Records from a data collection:
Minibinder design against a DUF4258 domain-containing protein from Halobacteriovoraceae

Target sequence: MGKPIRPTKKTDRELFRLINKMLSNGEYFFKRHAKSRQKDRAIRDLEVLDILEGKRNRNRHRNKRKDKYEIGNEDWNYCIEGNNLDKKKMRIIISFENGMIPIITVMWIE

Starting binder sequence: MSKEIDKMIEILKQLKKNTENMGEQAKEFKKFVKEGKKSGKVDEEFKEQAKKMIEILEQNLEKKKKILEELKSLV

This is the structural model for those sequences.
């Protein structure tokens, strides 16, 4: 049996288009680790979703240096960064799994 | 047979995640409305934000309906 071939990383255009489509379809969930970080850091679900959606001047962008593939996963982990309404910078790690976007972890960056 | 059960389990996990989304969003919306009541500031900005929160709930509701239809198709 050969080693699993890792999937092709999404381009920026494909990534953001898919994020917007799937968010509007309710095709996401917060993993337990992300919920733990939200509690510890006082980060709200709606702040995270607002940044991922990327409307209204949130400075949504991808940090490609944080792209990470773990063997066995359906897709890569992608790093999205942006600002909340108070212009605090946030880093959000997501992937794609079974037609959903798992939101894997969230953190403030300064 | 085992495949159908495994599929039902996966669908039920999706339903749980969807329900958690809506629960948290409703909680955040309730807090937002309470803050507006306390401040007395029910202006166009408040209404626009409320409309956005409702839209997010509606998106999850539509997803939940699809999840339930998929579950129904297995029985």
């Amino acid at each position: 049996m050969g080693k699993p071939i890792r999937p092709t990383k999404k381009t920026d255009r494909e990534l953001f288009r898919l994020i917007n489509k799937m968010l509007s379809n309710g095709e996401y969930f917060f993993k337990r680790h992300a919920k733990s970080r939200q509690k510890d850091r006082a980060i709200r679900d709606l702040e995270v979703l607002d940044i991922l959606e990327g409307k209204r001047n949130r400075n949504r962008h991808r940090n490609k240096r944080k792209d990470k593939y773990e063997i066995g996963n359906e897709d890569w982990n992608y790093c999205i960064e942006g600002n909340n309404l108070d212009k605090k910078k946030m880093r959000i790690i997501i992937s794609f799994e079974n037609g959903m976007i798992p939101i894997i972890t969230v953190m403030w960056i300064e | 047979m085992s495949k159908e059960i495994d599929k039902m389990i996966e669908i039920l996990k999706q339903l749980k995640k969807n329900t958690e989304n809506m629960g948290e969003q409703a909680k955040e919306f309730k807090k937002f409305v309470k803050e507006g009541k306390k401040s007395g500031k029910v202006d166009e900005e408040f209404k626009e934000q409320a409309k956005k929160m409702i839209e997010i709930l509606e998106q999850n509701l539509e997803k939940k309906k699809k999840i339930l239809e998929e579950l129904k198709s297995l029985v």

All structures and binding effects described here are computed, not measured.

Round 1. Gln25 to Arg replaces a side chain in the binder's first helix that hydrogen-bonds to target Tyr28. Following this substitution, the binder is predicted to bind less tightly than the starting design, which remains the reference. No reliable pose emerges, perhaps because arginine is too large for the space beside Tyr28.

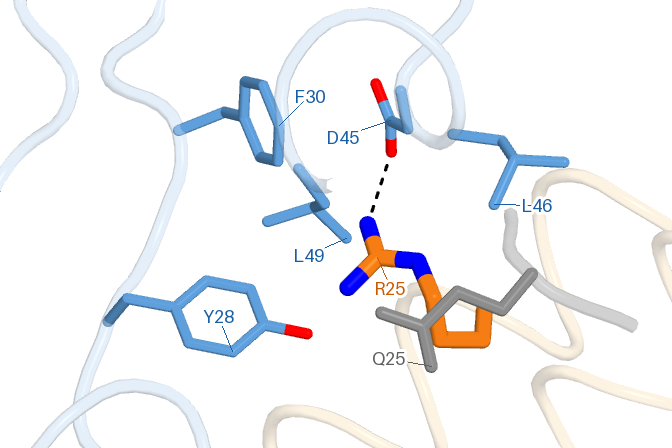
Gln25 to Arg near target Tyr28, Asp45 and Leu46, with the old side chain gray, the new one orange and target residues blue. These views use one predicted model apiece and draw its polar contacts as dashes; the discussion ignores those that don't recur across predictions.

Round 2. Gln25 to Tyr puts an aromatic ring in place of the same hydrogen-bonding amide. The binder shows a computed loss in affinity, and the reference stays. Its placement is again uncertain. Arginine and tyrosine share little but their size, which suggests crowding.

---

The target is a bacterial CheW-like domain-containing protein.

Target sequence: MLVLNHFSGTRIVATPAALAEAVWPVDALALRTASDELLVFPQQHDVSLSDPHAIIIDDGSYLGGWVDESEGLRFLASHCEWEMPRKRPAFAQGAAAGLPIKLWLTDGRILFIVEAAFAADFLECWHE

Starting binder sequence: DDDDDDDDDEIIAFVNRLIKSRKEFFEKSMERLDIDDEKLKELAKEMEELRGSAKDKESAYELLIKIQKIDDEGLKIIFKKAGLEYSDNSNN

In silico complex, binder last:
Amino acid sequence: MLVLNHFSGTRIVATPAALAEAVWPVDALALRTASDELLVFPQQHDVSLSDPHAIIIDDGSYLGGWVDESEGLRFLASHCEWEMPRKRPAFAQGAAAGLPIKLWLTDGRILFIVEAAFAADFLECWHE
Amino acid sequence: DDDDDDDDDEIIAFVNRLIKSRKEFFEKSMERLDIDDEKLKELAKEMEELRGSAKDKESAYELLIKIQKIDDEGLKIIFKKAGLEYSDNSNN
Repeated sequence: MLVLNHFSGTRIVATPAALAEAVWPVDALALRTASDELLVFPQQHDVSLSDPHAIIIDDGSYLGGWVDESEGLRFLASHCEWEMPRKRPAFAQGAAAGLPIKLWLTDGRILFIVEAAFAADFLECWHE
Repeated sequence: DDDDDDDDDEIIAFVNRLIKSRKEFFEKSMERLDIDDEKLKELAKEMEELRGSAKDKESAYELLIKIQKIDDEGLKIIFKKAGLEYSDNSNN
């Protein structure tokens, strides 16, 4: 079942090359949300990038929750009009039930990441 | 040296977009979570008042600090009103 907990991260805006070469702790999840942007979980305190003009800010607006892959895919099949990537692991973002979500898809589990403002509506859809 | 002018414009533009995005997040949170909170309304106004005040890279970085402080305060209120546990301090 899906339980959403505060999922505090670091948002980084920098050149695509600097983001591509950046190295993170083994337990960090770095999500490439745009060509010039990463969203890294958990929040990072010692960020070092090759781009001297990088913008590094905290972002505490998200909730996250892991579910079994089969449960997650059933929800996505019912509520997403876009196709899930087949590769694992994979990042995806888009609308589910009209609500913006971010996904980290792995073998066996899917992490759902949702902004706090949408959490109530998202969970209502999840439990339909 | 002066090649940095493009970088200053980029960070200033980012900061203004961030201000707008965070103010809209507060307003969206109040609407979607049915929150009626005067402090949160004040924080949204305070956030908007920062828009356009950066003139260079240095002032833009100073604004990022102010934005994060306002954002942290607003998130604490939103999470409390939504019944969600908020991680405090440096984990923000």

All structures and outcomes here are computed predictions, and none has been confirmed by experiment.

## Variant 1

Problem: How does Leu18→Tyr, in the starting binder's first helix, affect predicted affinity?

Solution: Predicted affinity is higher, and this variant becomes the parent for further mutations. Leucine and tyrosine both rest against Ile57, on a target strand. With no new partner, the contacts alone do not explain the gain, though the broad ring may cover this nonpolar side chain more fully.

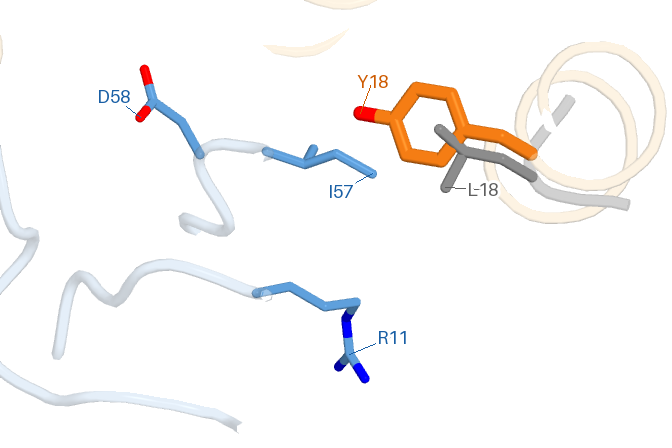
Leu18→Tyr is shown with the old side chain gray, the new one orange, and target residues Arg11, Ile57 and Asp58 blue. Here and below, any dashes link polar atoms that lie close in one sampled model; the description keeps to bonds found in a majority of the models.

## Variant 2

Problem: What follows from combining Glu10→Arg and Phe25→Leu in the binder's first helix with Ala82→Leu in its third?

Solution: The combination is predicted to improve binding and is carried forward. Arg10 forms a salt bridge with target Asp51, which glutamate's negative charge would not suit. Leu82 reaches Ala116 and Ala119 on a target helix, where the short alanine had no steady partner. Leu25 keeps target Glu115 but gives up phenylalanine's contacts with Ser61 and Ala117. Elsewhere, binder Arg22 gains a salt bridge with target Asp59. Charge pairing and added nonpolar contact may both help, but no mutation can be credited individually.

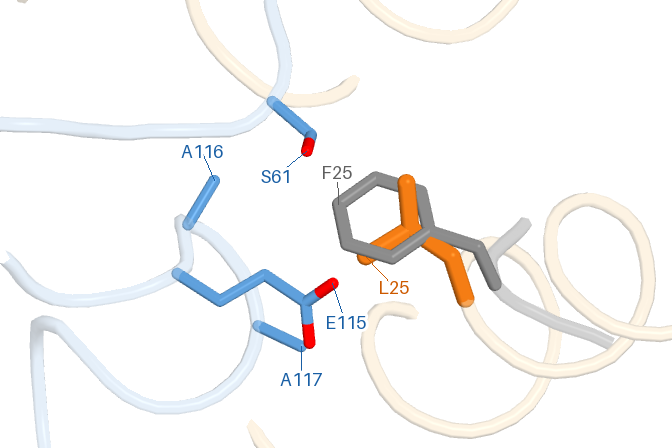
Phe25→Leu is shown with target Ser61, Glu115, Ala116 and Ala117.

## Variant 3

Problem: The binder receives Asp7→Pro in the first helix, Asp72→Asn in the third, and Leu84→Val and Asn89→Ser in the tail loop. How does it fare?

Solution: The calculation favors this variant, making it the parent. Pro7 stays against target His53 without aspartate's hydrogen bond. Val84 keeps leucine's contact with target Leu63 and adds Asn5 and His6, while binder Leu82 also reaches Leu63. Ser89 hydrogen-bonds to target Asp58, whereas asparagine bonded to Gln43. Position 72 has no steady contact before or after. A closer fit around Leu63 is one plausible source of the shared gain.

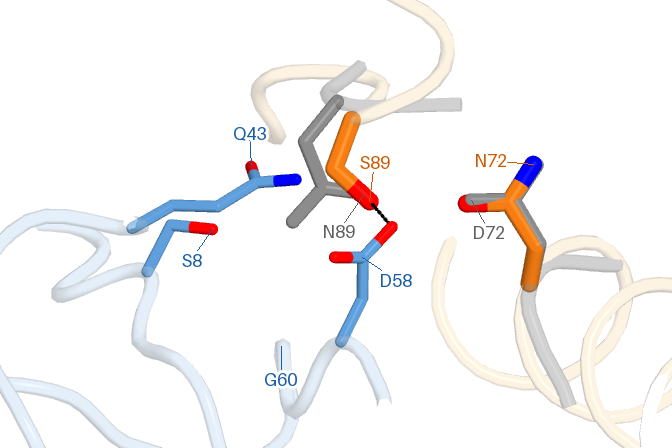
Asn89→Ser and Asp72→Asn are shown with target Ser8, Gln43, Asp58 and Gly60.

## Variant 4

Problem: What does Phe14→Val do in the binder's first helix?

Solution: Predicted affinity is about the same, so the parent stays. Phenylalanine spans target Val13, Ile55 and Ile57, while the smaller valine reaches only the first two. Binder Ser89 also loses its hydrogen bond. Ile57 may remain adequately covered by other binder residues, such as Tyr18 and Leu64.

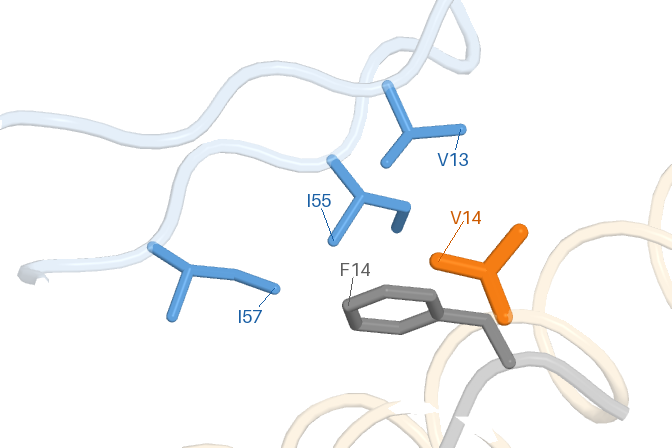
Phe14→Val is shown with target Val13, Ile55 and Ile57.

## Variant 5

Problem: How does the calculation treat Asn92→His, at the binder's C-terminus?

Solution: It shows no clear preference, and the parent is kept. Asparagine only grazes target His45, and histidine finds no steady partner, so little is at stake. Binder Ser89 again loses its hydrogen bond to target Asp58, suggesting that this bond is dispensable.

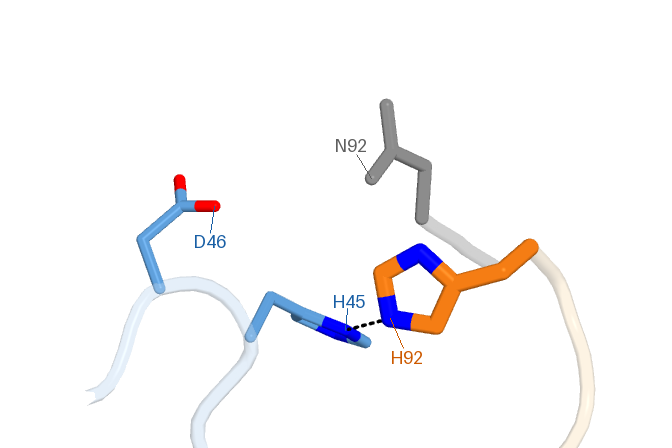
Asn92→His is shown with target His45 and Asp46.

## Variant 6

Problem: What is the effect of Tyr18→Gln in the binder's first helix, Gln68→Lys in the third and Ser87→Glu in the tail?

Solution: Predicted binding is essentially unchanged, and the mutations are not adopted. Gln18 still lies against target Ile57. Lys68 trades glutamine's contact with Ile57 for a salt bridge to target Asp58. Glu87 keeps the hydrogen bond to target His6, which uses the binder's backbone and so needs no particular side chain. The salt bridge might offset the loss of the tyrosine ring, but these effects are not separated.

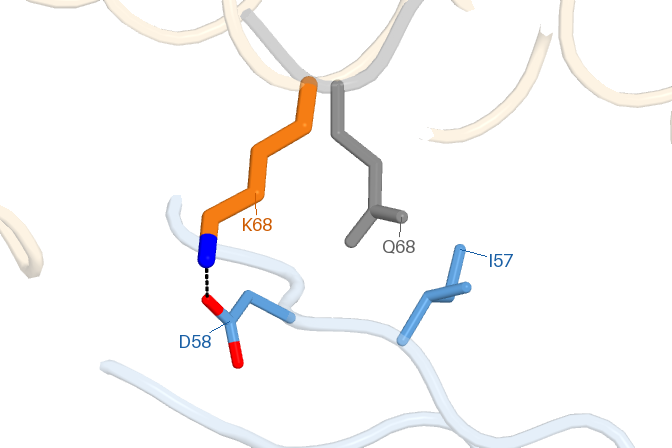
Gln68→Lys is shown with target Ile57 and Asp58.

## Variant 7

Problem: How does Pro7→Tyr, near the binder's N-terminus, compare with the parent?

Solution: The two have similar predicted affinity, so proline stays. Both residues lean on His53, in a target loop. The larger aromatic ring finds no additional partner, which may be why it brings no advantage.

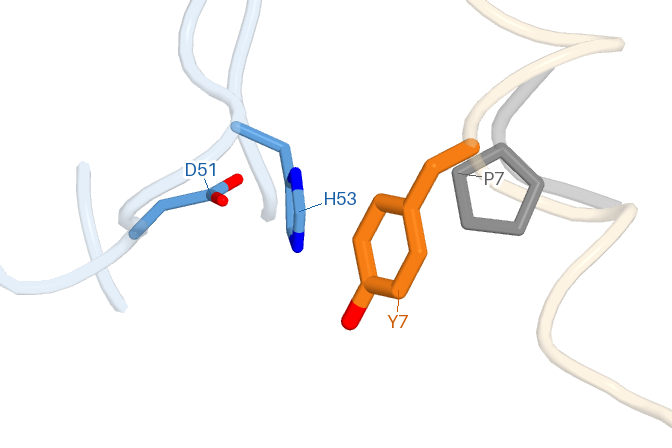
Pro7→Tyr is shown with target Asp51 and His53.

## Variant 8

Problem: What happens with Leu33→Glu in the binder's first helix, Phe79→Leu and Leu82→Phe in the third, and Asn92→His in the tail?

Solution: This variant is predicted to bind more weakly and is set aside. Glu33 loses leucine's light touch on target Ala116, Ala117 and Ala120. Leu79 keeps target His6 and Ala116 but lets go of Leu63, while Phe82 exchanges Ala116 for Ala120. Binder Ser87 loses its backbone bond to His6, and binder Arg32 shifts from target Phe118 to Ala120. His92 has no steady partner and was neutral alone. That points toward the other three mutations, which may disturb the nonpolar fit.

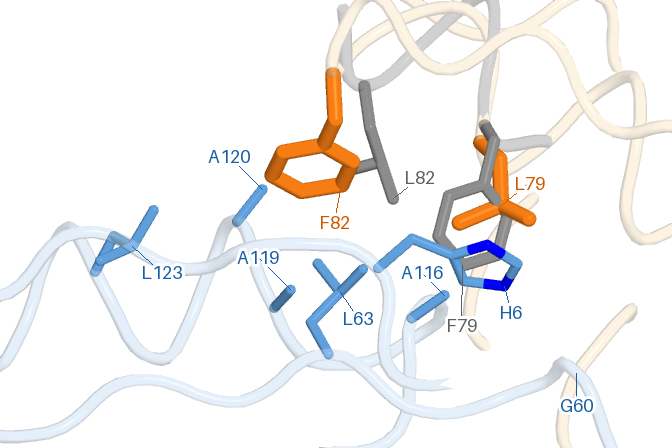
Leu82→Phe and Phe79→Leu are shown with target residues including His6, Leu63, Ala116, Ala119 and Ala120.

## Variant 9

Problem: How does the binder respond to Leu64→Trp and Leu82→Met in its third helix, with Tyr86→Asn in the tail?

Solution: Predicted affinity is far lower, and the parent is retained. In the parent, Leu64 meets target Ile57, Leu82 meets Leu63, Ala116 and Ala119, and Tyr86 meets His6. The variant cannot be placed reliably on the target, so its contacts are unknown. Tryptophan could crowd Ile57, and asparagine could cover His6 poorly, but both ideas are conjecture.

Work to complete: Once the line with "Solution: The two" has been found above, output that line and every later line exactly, stopping after the line with "Problem: What happens", and omit the pictures.

Answer:
Solution: The two have similar predicted affinity, so proline stays. Both residues lean on His53, in a target loop. The larger aromatic ring finds no additional partner, which may be why it brings no advantage.

Pro7→Tyr is shown with target Asp51 and His53.

## Variant 8

Problem: What happens with Leu33→Glu in the binder's first helix, Phe79→Leu and Leu82→Phe in the third, and Asn92→His in the tail?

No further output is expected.